You are here:  Experts > Industry > Electric Power/Utilities > Electric Power & Utilities > wiring a 220 volt Doerr motor

Electric Power & Utilities - wiring a 220 volt Doerr motor


Expert: Charles C. Jones - 11/3/2009

Question
QUESTION: I was given a Doerr motor to replace the 3-phase motor on an
old engine lathe (Sheldon) that I just bought. The problem is that there is no wiring diagram on the motor. The specs. on the plate are: 1/2 HP, single phase, 230 volt, 6.0 amp, 850 RPM.
Other numbers on the plate are 74481EL891 and 262-474C1.  The wires are labeled T1, T3, T5, T8, T9. That's all the info I have!
Can you tell me how to hook up these wires?
The lathe has an Allen Bradley FWD-REV drum switch that has a diagram. I think I can figure this out if I know what the motor
leads are.
Thanks!

ANSWER: Les, all I can supply is this NEMA standard wiring diagram,

http://farm1.static.flickr.com/114/253735324_c7d4920bc5_o.jpg

I do not understand why they have a number T3 and T9 brought out from the winding. For a single voltage 230 volt motor, it should be T1-T5 L1, and T4-T8 L2. I would really need to see the motor so I could trace the leads.

Another thing that puzzles me is why you have such a low rpm motor. As I am a machinist, such a low rpm motor is usually seen on large boring machines an large mills. I have two large lathes and one small lathe in my shop, and all these are equipped with 1800 rpm motors.

---------- FOLLOW-UP ----------

QUESTION: The NEMA diagram doesn't explain the wires that I have.  I took the motor apart and here is what I found:
T1 and T5 go to the windings at the same location. (They may be joined at that point.#
T8 goes to the capacitor. #There are two.)
T9 goes to one side of the reset button.
T3 goes to the other side of the reset button.
An internal wire, T12 goes from the capacitor to the contacts on what appears to be the thermal protection system.
An un-marked wire goes from the thermal protection to the windings.
An internal wire, T11 runs from the capacitor to the windings at the same point as the as the un-marked wire.
Internal T4 appears to be attached to T3 at the reset button and then runs to the same spot on the windings as the above two.
Can you translate this info what leads should be used to make L1 and L2?
Is there a neutral wire needed or just L1 and L2?

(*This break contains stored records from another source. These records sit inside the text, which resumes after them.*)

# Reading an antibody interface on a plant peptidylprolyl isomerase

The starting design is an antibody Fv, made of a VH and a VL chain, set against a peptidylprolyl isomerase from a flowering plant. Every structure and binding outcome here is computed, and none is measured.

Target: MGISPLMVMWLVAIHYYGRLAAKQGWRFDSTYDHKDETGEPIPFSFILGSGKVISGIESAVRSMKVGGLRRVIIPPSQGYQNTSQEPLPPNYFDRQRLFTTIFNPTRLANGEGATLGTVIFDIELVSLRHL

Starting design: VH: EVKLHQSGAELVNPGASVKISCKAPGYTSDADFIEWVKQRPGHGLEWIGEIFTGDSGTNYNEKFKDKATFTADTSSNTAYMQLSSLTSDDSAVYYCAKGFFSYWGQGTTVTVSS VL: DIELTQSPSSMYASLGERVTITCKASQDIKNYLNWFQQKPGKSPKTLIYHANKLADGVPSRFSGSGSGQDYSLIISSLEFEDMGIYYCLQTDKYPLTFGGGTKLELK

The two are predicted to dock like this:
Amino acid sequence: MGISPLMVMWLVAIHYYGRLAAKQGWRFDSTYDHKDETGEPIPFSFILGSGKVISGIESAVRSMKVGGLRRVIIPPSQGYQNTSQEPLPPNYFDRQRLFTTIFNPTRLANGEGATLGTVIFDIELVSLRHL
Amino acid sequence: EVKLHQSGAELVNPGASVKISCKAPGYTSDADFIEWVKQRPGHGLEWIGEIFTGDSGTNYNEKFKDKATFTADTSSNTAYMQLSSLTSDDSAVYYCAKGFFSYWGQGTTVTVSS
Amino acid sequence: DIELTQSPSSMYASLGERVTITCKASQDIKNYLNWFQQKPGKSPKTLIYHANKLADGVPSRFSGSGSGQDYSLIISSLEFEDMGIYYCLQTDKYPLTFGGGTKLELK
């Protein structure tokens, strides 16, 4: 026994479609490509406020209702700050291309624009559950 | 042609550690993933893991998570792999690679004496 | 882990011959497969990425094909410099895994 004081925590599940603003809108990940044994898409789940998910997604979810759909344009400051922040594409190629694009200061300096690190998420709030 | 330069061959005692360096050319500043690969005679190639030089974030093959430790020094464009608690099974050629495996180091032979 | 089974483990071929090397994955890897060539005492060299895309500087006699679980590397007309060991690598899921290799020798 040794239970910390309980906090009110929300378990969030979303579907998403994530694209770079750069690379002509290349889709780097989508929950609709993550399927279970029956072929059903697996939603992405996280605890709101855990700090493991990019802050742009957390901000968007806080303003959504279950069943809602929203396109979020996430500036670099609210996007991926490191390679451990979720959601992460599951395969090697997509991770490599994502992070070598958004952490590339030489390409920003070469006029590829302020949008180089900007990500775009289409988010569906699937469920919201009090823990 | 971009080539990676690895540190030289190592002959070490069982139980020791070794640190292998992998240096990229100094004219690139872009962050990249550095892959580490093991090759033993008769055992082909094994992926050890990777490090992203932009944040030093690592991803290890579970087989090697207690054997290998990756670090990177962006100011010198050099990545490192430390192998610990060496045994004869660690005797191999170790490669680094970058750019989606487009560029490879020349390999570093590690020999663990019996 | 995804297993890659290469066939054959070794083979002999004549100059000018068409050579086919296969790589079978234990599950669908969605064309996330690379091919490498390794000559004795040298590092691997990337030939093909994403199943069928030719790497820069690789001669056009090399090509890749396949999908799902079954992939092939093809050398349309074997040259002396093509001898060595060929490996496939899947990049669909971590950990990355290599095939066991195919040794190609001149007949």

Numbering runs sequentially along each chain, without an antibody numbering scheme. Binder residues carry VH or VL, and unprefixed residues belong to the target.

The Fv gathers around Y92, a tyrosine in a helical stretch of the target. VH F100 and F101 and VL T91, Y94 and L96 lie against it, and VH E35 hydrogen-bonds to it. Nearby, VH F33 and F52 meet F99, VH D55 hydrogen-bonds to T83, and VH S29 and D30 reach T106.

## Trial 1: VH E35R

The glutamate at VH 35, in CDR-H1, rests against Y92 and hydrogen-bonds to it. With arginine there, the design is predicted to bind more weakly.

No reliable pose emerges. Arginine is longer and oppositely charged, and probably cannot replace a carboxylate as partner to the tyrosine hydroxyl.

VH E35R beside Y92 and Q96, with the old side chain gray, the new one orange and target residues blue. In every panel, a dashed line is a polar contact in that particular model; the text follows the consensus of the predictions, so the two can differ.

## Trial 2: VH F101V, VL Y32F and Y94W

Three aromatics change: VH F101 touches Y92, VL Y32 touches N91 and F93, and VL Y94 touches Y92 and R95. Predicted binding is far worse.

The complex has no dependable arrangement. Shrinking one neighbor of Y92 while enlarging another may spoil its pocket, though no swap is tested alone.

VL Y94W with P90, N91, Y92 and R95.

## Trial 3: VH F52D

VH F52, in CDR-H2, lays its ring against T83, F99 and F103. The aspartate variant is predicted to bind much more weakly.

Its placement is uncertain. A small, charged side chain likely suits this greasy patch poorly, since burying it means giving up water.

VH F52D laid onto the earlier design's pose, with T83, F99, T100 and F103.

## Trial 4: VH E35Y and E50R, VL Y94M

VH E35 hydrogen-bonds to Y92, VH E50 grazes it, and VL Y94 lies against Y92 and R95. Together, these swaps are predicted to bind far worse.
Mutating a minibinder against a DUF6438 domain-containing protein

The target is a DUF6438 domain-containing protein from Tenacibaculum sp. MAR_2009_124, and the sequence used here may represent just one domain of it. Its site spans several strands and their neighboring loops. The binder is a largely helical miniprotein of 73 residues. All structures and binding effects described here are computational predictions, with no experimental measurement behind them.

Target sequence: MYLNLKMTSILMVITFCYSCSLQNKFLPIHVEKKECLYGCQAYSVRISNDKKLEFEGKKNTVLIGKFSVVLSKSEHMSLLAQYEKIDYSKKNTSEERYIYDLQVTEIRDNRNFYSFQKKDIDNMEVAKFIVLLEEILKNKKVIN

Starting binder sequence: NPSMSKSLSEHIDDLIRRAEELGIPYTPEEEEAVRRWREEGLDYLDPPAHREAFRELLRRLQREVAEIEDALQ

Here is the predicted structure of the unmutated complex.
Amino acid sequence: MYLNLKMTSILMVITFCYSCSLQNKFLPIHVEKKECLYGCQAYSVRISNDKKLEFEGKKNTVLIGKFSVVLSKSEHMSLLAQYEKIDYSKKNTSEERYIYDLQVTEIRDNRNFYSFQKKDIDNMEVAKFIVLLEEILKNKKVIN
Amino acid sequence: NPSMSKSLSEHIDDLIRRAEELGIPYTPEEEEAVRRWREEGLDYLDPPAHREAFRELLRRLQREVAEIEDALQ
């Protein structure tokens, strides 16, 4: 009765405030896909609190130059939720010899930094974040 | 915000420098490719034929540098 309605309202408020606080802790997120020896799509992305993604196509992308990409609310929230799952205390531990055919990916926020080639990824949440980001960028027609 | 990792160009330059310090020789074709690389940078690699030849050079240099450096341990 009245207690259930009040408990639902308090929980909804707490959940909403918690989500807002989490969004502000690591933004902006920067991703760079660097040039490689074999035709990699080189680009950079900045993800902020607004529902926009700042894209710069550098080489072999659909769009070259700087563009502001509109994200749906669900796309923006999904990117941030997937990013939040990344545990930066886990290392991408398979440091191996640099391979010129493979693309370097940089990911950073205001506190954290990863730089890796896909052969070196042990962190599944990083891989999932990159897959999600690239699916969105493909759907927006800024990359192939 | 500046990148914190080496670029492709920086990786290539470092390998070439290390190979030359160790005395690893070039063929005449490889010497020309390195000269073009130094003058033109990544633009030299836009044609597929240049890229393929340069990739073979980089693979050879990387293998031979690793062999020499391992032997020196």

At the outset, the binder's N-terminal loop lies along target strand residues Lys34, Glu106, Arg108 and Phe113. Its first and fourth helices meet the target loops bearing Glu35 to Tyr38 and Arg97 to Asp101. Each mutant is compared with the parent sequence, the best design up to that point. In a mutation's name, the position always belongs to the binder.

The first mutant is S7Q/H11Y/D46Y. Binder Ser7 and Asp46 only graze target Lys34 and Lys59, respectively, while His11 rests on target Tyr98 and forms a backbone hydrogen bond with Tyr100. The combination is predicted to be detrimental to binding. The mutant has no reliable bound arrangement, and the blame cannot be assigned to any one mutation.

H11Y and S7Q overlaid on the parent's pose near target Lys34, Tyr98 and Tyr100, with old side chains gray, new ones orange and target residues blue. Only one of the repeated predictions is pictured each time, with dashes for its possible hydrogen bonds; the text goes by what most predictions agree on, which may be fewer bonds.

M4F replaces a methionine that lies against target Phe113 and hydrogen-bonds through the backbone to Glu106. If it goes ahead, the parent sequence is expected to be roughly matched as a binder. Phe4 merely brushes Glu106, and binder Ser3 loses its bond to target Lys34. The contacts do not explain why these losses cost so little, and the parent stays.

The original 3-phase motor was 1150 RPM. This motor is a "freebie" from a friend and he got it from a third party. It's origin was a commercial washing machine, big and heavy with a 7/8 in. shaft. It appears to be re-conditioned - new paint and clean as new on the inside. I will have to work with the pulleys to get the original lathe speeds.

Thanks a lot for your help!

Les

Answer
I have been away this weekend, but I haven't forgot you. I will try to have a answer for you this evening, if I can figure it out.

After making a drawing of the data you gave, here is my best and only guess. Make T1 and T5 L1. Make T9 and T8 L2. Insulate T3. Here is the reason for my answer. T1 and T4 are the ends of the main or run winding. T5 and T8 are the ends of the start windings. What you called a thermal protector is actually a stationary switch, which takes the start winding out of circuit after the motor reaches operating speed. If, as you say, T3 is connected to T4 on one side of the reset, then using it as a line would bypass the reset button. You do not need a neutral, just connect the lines from the lathe switch to the connections above. But do make sure the ground is connected to the frame of the motor.